Project

Challenge

An efficient and goal-oriented use of artificial intelligence (AI) in real application scenarios requires detailed knowledge and, above all, experience in handling and using the corresponding technologies and concepts. Especially for SMEs the entry barriers are therefore high to position themselves on the market with innovative business models and products using AI.

This applies equally to new innovative approaches to combining AI and quantum computing (QC). Although there are a large number of algorithms for quantum computers, for example on websites, in textbooks and scientific publications - however, which algorithm can be used in which situation and how AI methods and algorithms can be executed on a manufacturer-specific quantum computer requires a comprehensive understanding of the theory and technology. Even if suitable algorithms are found, their implementation in executable programs that provide added value requires deep knowledge of the development environment of the respective quantum computers, as well as of the data essential for machine learning to train models.

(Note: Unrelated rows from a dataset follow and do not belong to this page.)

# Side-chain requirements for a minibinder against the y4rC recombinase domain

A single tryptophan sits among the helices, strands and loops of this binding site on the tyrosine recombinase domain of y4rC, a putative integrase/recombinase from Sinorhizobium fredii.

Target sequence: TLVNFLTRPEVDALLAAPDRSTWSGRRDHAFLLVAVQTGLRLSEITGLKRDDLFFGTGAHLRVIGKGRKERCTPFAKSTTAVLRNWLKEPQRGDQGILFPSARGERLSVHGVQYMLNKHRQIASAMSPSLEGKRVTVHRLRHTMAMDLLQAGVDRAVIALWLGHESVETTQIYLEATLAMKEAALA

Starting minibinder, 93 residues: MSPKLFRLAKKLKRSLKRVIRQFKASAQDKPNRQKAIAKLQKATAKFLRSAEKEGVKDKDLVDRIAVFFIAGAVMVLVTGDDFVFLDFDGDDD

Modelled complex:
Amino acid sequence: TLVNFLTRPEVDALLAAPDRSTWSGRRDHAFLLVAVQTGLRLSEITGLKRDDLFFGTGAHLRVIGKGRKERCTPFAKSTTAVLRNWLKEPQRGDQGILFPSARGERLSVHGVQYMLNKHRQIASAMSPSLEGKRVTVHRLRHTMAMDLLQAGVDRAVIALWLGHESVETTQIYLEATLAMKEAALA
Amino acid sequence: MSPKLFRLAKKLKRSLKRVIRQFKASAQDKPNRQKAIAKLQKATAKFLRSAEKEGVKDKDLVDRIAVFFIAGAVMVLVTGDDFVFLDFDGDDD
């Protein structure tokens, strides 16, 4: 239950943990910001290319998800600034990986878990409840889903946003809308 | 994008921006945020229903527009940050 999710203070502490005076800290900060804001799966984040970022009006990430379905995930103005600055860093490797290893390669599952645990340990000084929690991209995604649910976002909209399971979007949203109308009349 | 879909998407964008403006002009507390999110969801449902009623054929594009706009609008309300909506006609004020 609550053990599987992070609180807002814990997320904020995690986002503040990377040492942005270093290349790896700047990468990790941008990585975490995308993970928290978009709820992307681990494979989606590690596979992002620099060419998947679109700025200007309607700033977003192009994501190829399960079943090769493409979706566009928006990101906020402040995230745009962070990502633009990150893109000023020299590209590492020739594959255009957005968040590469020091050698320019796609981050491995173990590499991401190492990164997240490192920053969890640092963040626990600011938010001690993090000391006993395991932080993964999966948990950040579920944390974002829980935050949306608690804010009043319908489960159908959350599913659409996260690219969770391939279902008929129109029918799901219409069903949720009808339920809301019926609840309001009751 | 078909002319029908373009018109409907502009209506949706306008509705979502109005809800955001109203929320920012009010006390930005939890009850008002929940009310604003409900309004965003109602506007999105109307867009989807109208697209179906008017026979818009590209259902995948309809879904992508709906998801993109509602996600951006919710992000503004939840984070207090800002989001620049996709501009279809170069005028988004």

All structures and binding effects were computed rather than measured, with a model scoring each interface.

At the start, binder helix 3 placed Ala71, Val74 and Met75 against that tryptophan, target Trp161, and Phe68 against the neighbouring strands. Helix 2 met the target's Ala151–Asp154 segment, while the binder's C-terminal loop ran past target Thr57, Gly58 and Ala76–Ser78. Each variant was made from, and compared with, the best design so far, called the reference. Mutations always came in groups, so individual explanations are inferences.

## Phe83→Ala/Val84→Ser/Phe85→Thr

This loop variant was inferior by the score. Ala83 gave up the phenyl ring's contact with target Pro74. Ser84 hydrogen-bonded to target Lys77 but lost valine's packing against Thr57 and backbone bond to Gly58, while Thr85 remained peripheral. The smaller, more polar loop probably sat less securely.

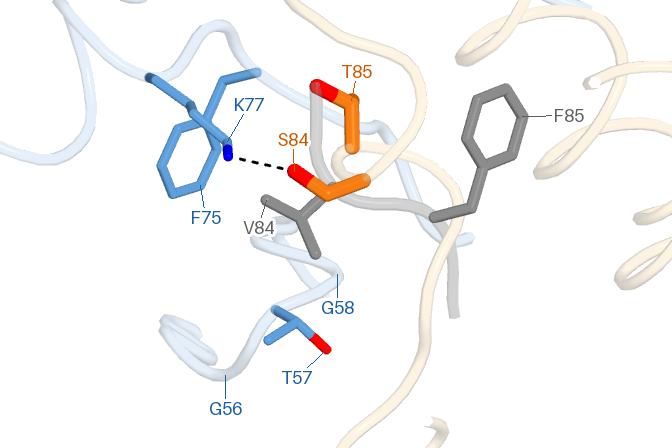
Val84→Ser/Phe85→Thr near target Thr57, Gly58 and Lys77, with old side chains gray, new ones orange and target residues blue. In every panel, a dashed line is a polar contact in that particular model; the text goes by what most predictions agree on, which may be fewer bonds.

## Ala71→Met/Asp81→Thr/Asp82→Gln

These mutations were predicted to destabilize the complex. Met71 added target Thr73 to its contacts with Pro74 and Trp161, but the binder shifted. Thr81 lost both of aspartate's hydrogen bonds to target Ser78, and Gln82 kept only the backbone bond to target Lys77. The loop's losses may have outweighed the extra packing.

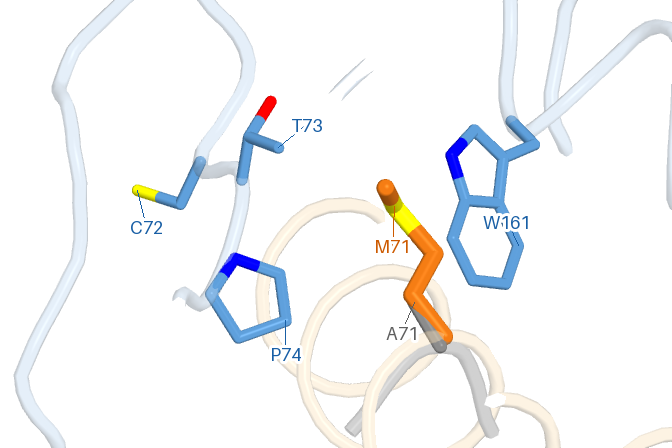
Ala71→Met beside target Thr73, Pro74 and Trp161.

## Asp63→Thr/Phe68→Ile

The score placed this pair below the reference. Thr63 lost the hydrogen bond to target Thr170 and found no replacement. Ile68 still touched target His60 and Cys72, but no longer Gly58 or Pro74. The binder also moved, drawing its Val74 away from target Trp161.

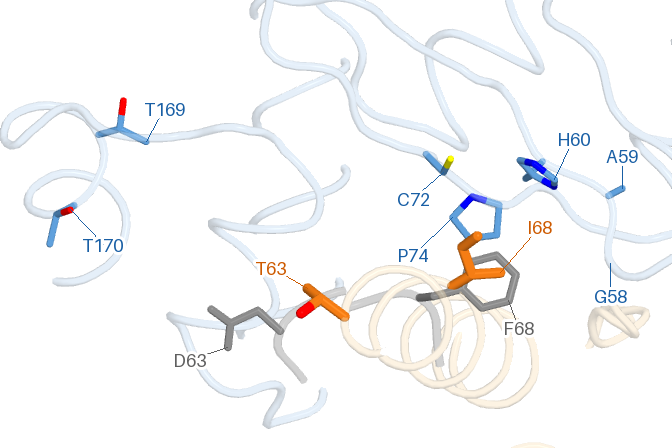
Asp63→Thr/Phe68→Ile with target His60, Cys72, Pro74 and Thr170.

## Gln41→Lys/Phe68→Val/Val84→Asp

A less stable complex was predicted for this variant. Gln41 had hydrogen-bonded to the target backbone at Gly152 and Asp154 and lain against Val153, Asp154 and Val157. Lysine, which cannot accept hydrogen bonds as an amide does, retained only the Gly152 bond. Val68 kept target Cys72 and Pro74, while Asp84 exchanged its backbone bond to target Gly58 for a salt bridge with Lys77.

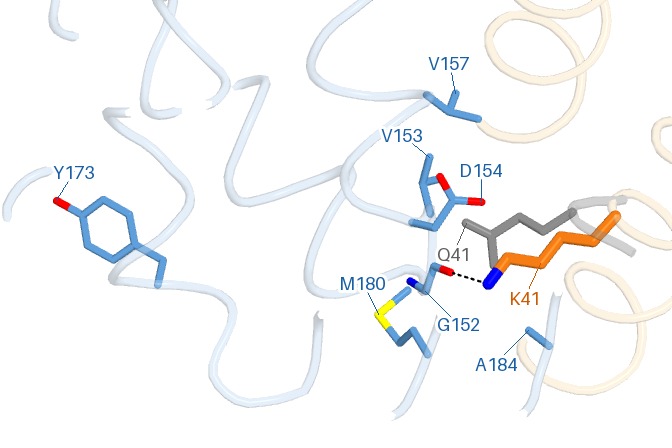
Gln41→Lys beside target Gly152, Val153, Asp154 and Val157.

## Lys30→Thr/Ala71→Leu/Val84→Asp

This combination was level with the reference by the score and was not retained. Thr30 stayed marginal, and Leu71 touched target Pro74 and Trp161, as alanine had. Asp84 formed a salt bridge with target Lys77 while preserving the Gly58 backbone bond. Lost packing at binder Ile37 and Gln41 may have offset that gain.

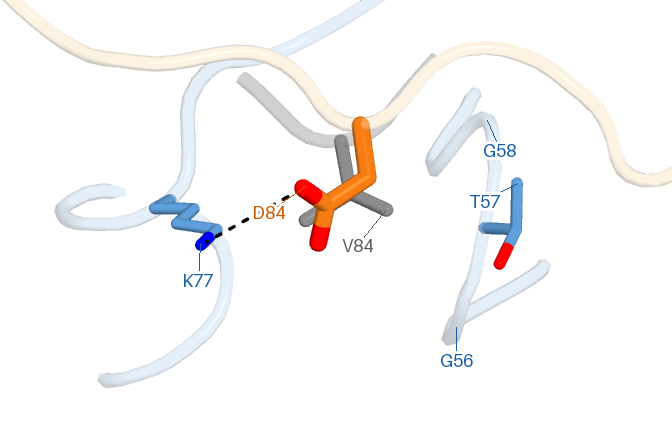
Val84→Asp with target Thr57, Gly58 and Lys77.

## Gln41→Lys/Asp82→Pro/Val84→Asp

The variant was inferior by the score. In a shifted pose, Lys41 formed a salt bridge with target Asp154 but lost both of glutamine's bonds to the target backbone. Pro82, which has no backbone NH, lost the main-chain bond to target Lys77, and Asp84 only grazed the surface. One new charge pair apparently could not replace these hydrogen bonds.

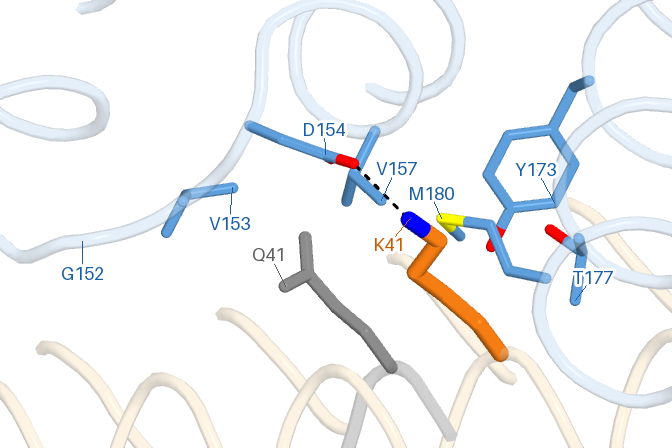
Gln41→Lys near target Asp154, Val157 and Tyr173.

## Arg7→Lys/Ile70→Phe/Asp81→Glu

Due to the complexity and novelty of these technological trends, there is a lack of easy access to know-how, data, algorithms, and experts in these fields, and especially the exchange of knowledge about open ecosystems and platforms.

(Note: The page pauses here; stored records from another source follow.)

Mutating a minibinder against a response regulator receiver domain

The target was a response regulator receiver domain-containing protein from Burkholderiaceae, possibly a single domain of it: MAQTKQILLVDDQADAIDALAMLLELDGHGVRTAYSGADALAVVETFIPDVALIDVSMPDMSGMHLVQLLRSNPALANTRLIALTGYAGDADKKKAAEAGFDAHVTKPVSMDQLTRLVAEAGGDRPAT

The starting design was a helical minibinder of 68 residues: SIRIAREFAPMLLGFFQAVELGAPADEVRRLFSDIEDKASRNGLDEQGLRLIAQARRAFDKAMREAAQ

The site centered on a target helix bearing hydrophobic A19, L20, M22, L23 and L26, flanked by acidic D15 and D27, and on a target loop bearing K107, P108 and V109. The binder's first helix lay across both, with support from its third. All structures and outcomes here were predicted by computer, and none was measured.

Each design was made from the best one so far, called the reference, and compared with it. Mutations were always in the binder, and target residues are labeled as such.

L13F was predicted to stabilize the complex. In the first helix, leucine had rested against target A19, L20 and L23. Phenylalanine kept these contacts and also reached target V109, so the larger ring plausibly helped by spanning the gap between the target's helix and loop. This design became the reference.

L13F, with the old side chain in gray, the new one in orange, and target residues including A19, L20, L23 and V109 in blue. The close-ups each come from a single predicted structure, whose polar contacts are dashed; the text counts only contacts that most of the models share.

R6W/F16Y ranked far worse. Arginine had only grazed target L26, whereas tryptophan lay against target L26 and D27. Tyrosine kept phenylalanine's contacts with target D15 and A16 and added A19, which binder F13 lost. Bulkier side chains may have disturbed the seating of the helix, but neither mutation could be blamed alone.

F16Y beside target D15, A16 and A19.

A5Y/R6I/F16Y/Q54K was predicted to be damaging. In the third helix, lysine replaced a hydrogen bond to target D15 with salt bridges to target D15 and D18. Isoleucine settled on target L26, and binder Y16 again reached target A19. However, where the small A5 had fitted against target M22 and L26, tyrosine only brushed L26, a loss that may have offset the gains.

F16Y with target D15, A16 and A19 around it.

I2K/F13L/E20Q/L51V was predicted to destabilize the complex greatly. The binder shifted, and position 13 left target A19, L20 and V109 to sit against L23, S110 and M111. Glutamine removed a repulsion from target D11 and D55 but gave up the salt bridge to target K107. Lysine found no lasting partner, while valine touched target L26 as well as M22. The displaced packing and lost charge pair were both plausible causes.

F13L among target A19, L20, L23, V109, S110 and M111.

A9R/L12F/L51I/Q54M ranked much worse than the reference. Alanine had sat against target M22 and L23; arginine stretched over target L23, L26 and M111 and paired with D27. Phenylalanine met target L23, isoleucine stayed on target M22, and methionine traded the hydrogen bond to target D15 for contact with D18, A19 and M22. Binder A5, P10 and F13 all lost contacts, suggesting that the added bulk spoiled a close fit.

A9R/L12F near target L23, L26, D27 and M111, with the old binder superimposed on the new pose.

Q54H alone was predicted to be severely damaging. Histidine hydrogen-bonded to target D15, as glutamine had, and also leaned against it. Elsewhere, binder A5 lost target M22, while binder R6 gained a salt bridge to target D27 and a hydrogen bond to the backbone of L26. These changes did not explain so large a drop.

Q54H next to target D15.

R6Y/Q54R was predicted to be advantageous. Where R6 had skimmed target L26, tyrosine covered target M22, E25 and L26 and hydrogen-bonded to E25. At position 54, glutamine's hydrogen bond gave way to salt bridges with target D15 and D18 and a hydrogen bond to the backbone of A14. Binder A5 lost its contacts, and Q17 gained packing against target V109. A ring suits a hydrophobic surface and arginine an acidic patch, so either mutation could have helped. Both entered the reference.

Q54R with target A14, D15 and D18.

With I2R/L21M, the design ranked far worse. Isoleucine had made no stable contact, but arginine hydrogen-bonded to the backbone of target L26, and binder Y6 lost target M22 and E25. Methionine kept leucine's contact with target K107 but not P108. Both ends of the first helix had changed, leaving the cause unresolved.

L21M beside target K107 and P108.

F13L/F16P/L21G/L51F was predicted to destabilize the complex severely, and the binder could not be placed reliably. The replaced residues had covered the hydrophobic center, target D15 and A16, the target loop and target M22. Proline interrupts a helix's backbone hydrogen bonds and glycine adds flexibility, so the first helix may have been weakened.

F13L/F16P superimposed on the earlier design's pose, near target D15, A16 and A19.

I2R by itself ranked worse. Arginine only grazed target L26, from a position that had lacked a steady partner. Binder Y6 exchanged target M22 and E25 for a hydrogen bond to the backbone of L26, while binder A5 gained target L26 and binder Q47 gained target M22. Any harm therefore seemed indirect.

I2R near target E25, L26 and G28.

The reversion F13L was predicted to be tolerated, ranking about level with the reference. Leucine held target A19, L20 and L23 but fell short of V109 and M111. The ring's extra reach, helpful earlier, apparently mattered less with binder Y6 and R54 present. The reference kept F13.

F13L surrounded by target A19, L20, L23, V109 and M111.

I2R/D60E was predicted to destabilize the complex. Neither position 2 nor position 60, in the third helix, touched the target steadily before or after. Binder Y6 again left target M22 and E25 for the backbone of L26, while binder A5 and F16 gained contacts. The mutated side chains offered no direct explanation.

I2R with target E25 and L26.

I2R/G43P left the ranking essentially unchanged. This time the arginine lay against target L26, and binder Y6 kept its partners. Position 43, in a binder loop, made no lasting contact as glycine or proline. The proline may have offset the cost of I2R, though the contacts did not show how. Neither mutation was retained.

Therefore, the development of a broad community based on a common platform for knowledge and technology exchange for Quantum-inspired Machine Learning (ML) is an opportunity to enable the economy and especially many SMEs to use both fields of technology and to guarantee access to these future key technologies.

Approach

This is exactly where the concept of PlanQK comes into play. The goal is the development of an open platform for Quantum-inspired Artificial Intelligence - QAI for short - to create and promote a corresponding ecosystem of Artificial Intelligence (AI) & Quantum Computing (QC) specialists, developers of concrete QKI applications as well as users, customers, service providers and consultants. The PlanQK platform, thus, provides the technical basis for the development of a community for Quantum-inspired Artificial Intelligence (QAI). The central artifacts are corresponding QAI algorithms, applications as well as data pools, which can originate from different sources.

PlanQK Vision

The QAI-Platform allows the capturing of algorithms from sources such as the web, published articles or books. In addition to ML and QC-algorithms, data also play a central role and should be able to be distributed and sold via the platform. Corresponding data pools can for example come from publicly available sources or from users and customers of the PlanQK-Platform. These algorithms and data pools are stored in a special database, the QAI-Algorithm & Data Content Store.

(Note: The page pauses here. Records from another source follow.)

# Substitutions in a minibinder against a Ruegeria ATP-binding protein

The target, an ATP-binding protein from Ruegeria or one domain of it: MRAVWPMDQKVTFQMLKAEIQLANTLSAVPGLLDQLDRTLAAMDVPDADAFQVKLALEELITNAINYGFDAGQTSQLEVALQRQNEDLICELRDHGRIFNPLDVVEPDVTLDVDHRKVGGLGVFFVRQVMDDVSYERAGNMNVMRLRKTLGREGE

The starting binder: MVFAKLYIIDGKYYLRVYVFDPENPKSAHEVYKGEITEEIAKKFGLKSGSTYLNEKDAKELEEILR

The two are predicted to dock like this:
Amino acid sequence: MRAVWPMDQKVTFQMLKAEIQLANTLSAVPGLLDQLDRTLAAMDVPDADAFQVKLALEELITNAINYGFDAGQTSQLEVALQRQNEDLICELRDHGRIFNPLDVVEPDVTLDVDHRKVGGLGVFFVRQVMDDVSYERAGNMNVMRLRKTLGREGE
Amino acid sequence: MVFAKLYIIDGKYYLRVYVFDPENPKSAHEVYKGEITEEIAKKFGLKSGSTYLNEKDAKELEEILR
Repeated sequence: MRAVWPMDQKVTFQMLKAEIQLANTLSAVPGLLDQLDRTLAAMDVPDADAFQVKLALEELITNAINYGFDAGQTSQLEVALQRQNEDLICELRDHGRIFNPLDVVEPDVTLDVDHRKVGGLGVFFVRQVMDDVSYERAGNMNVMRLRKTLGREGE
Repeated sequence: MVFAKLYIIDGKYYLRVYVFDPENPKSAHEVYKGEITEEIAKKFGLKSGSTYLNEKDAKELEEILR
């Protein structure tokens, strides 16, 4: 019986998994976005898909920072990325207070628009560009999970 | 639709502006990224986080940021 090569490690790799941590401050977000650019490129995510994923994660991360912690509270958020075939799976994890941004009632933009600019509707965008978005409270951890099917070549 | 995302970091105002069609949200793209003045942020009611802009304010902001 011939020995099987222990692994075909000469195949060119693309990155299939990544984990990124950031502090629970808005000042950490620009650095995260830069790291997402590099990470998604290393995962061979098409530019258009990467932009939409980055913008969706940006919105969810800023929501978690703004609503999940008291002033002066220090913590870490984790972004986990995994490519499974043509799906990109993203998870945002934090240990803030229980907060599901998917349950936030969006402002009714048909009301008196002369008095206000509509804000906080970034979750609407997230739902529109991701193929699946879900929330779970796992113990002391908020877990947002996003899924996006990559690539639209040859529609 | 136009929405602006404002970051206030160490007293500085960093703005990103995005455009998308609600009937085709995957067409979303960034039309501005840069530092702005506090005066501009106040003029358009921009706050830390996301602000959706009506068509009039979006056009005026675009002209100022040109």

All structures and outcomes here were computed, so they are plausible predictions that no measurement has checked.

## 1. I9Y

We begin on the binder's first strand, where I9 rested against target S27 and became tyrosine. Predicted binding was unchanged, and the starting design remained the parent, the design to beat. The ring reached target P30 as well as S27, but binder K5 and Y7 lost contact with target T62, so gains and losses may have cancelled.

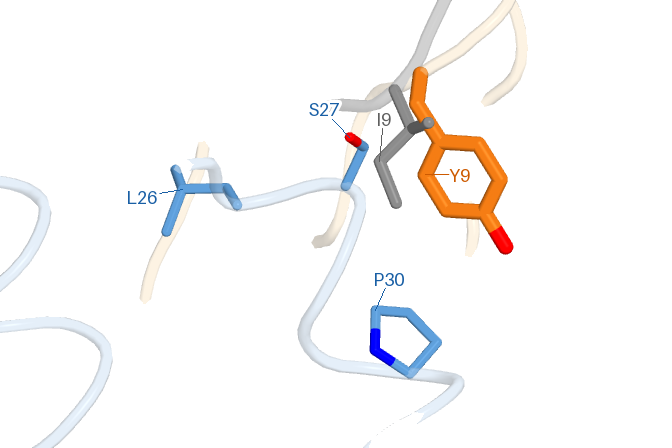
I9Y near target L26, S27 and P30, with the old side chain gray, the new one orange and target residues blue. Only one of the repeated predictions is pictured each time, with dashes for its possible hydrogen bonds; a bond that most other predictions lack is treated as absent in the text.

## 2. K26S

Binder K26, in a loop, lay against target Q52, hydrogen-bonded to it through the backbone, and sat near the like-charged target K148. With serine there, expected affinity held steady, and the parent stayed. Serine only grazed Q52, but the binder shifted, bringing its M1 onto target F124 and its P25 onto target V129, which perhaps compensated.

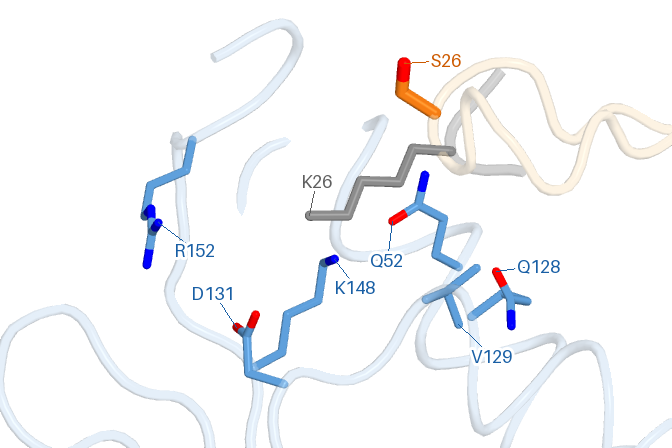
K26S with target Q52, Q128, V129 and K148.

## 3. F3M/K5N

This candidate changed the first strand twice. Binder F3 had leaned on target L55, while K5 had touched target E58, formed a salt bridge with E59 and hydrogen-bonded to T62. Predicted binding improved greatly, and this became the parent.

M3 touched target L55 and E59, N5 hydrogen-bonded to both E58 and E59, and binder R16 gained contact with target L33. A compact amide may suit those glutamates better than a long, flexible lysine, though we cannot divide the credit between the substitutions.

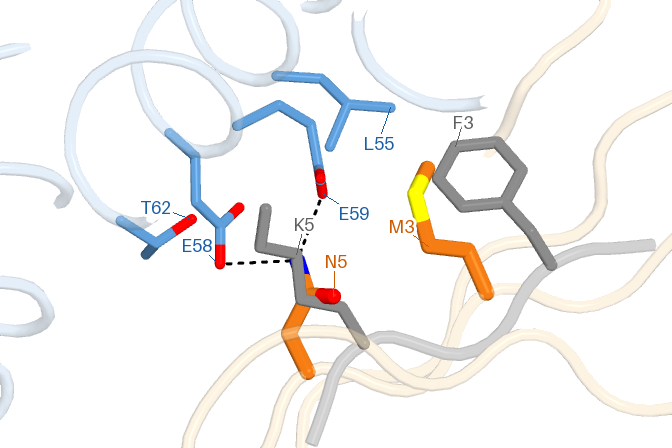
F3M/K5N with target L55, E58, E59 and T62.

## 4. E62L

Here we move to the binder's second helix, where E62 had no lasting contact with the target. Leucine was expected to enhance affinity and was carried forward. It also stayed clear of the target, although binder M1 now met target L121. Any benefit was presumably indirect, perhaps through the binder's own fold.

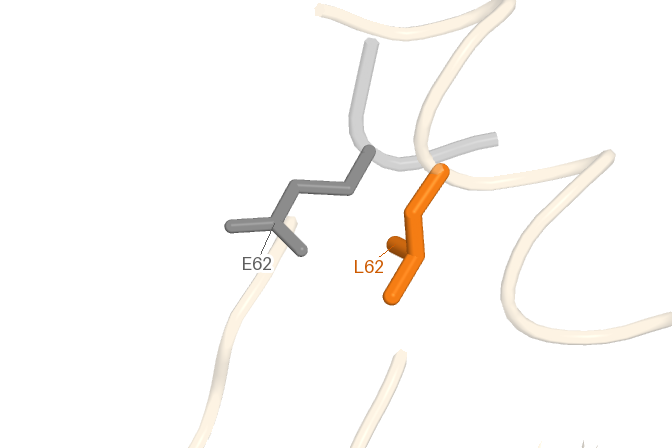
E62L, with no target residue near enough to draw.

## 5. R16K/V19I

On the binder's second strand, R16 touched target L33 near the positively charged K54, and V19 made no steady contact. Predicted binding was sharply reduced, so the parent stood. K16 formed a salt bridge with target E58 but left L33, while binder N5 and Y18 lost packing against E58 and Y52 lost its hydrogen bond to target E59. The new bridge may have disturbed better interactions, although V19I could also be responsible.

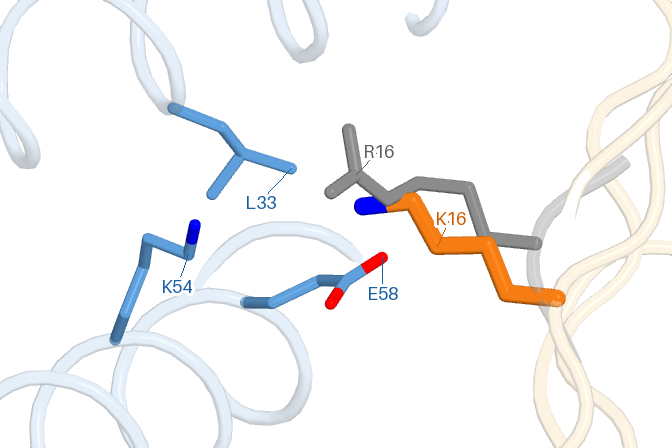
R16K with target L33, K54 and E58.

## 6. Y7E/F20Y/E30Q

A public community (analogous to an open source community) or specialists of the PlanQK-Platform operator can access this database and analyze, clean up and unify the algorithms and data pools. As a result, each such quality assured algorithm and a number of data pools are stored in the QAI-Algorithm or QAI-Data-Repository. The data pools are used for quality assurance and validation by enabling customers and the community to compare different QAI-Algorithms, for example by using the data pools as training and test data.

Based on the quality-assured algorithms, developers can now implement these algorithms for execution on a quantum computer. These programs, called QAI-Apps, are also quality-assured and stored in the QAI-App-Repository.

Customers of the PlanQK platform can search for algorithms or data and buy corresponding, quality-assured algorithms and data pools. They can also use content directly without payment, which is provided for free. Likewise, programs that implement such algorithms, i.e. QAI-Apps, can be searched, purchased or, if applicable, used free of charge. If an algorithm or a data pool for a certain problem or domain cannot be found or if an algorithm is not yet implemented by a program, the customer can make corresponding requests to the community, service providers or even the platform operator.

When a purchase is made, the platform is capable of automatically packaging the algorithm or the program and any corresponding data to provision the package to a desired runtime and quantum computer for immediate execution and use.